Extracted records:
■ ■ ■ ■ ■

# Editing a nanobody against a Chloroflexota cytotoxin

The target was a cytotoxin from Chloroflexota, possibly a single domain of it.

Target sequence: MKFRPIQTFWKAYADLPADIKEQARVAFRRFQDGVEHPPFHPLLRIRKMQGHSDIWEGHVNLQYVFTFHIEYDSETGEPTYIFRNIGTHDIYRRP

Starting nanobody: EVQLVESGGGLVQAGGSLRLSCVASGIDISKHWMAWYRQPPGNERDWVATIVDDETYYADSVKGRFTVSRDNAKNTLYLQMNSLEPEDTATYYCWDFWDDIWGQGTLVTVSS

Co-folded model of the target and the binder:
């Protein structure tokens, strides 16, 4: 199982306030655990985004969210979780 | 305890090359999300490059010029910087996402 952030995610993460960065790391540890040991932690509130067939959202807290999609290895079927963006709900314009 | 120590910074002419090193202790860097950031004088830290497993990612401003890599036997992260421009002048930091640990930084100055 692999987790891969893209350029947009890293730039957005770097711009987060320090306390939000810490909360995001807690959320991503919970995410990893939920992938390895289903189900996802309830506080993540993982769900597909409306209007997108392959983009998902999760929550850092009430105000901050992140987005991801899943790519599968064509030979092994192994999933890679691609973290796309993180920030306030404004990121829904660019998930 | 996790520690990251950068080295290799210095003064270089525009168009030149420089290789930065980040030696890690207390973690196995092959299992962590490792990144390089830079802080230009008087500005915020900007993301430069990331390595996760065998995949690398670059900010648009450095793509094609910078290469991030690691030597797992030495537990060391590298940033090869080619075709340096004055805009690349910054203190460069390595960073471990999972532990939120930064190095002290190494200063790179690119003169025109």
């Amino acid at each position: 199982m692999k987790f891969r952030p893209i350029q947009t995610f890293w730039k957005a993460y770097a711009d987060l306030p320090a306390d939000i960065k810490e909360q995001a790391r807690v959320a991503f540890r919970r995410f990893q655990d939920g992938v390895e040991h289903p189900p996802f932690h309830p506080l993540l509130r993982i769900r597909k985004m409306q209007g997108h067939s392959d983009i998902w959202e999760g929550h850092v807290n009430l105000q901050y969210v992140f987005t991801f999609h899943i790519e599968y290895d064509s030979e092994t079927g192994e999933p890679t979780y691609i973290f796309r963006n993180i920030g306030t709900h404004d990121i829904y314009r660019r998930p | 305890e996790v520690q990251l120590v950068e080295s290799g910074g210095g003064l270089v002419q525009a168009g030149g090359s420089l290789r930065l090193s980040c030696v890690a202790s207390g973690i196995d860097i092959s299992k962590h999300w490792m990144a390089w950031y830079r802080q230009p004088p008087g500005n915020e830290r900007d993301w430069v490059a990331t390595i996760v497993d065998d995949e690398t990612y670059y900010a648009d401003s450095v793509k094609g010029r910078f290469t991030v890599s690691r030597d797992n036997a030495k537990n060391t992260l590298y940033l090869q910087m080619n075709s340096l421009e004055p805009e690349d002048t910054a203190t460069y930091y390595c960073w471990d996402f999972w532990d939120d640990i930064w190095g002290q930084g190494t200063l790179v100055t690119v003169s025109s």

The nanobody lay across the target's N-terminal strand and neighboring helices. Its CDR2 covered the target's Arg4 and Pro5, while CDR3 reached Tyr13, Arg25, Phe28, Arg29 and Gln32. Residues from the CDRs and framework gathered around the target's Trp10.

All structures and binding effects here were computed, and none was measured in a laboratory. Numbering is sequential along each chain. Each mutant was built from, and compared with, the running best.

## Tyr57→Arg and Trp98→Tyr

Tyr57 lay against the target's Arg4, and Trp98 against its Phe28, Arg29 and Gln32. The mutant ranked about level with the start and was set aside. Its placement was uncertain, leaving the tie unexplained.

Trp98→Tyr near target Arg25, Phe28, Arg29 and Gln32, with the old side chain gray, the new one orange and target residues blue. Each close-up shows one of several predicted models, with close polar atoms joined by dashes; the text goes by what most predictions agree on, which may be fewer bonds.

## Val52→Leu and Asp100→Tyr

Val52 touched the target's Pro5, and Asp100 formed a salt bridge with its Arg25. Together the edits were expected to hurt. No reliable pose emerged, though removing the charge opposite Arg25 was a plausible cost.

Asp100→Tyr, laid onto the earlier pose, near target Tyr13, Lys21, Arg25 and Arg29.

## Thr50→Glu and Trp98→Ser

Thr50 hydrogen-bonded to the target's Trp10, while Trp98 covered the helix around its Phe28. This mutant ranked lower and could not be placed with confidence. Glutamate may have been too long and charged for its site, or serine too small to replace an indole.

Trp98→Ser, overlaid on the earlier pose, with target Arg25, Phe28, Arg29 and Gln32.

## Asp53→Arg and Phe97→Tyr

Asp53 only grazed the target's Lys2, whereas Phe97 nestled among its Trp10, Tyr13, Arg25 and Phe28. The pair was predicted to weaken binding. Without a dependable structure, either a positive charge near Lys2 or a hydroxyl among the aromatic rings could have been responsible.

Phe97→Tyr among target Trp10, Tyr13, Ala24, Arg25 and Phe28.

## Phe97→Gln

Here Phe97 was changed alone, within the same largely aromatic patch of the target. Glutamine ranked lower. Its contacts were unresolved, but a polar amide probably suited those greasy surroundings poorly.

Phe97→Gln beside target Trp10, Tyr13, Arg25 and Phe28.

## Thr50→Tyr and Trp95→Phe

■ ■ ■ ■ ■

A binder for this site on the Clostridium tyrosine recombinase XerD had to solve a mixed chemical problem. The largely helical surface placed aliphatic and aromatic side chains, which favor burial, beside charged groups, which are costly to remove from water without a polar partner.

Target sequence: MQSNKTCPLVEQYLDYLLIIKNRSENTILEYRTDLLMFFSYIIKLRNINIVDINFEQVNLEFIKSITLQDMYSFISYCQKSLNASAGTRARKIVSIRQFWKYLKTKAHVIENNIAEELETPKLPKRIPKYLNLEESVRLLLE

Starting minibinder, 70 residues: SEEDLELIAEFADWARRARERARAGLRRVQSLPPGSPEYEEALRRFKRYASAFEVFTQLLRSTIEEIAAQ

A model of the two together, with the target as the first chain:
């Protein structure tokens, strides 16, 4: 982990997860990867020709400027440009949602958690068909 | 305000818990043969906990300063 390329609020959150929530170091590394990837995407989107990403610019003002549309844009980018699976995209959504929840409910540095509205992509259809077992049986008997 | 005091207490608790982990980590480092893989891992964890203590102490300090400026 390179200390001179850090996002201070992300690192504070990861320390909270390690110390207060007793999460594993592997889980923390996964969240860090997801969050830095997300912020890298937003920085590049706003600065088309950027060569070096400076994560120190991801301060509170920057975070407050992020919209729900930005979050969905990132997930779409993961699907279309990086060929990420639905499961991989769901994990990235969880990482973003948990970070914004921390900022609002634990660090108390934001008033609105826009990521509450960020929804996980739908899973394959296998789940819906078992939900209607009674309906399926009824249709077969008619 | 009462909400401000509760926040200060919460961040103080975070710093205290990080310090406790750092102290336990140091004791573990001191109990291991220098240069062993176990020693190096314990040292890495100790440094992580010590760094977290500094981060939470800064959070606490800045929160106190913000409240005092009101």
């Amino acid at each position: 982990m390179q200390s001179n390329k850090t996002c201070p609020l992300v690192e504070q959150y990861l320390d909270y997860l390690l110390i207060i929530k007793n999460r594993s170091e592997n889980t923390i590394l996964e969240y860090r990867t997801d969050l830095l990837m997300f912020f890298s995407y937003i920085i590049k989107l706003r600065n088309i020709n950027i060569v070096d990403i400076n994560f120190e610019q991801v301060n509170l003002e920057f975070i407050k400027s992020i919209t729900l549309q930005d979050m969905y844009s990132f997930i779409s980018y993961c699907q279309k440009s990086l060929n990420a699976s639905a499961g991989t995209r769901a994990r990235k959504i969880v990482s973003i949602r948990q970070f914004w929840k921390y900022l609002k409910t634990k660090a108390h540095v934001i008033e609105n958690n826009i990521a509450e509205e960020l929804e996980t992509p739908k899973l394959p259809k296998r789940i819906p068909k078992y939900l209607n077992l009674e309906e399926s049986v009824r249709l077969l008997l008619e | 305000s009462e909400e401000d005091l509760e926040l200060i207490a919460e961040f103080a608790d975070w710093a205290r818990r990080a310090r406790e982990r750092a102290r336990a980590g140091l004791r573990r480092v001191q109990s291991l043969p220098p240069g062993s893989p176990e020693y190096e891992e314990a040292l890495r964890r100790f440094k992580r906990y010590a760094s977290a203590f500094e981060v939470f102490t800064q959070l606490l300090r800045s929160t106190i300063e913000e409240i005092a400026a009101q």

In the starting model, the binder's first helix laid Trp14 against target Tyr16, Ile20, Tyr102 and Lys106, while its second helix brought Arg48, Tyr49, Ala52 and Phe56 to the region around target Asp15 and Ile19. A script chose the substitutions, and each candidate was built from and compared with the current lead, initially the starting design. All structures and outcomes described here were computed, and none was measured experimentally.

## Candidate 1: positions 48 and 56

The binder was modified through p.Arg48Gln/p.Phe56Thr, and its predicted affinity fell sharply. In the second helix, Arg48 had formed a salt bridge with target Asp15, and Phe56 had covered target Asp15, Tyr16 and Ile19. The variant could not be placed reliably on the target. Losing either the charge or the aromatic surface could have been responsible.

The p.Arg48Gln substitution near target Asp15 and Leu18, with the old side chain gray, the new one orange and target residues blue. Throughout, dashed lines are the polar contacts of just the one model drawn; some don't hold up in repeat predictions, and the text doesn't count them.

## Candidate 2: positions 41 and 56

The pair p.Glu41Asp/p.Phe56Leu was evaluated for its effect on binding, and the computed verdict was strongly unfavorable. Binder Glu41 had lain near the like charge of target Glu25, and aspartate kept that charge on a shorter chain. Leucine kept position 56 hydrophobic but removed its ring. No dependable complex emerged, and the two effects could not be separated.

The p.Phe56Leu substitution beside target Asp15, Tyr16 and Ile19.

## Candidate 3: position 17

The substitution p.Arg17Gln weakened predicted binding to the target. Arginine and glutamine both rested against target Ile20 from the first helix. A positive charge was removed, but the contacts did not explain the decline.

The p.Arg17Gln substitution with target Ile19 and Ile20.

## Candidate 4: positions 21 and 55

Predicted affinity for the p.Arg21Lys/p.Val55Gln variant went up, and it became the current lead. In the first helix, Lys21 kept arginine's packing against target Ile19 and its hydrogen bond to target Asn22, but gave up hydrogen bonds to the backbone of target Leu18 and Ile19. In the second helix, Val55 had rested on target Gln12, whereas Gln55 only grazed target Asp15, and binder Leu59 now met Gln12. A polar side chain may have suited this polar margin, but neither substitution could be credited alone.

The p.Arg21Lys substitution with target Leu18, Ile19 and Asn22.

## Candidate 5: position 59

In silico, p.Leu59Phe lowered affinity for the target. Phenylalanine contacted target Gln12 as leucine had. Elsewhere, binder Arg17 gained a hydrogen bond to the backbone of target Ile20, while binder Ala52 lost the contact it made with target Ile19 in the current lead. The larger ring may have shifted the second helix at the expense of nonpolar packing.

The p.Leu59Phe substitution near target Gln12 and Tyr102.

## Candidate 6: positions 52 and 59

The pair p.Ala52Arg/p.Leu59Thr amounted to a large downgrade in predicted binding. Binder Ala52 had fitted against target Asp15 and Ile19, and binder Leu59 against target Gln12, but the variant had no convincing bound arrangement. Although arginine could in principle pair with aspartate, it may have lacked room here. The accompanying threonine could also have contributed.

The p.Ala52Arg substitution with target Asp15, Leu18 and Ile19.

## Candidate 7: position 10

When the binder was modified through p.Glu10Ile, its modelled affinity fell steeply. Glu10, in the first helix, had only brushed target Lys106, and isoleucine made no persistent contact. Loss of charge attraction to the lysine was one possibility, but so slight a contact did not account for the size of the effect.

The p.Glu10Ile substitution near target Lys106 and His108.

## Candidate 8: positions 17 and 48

■ ■ ■ ■ ■

Exercise: Go through the entries and copy every line with "formed".

Exercise answer:
Val52 touched the target's Pro5, and Asp100 formed a salt bridge with its Arg25. Together the edits were expected to hurt. No reliable pose emerged, though removing the charge opposite Arg25 was a plausible cost.
The binder was modified through p.Arg48Gln/p.Phe56Thr, and its predicted affinity fell sharply. In the second helix, Arg48 had formed a salt bridge with target Asp15, and Phe56 had covered target Asp15, Tyr16 and Ile19. The variant could not be placed reliably on the target. Losing either the charge or the aromatic surface could have been responsible.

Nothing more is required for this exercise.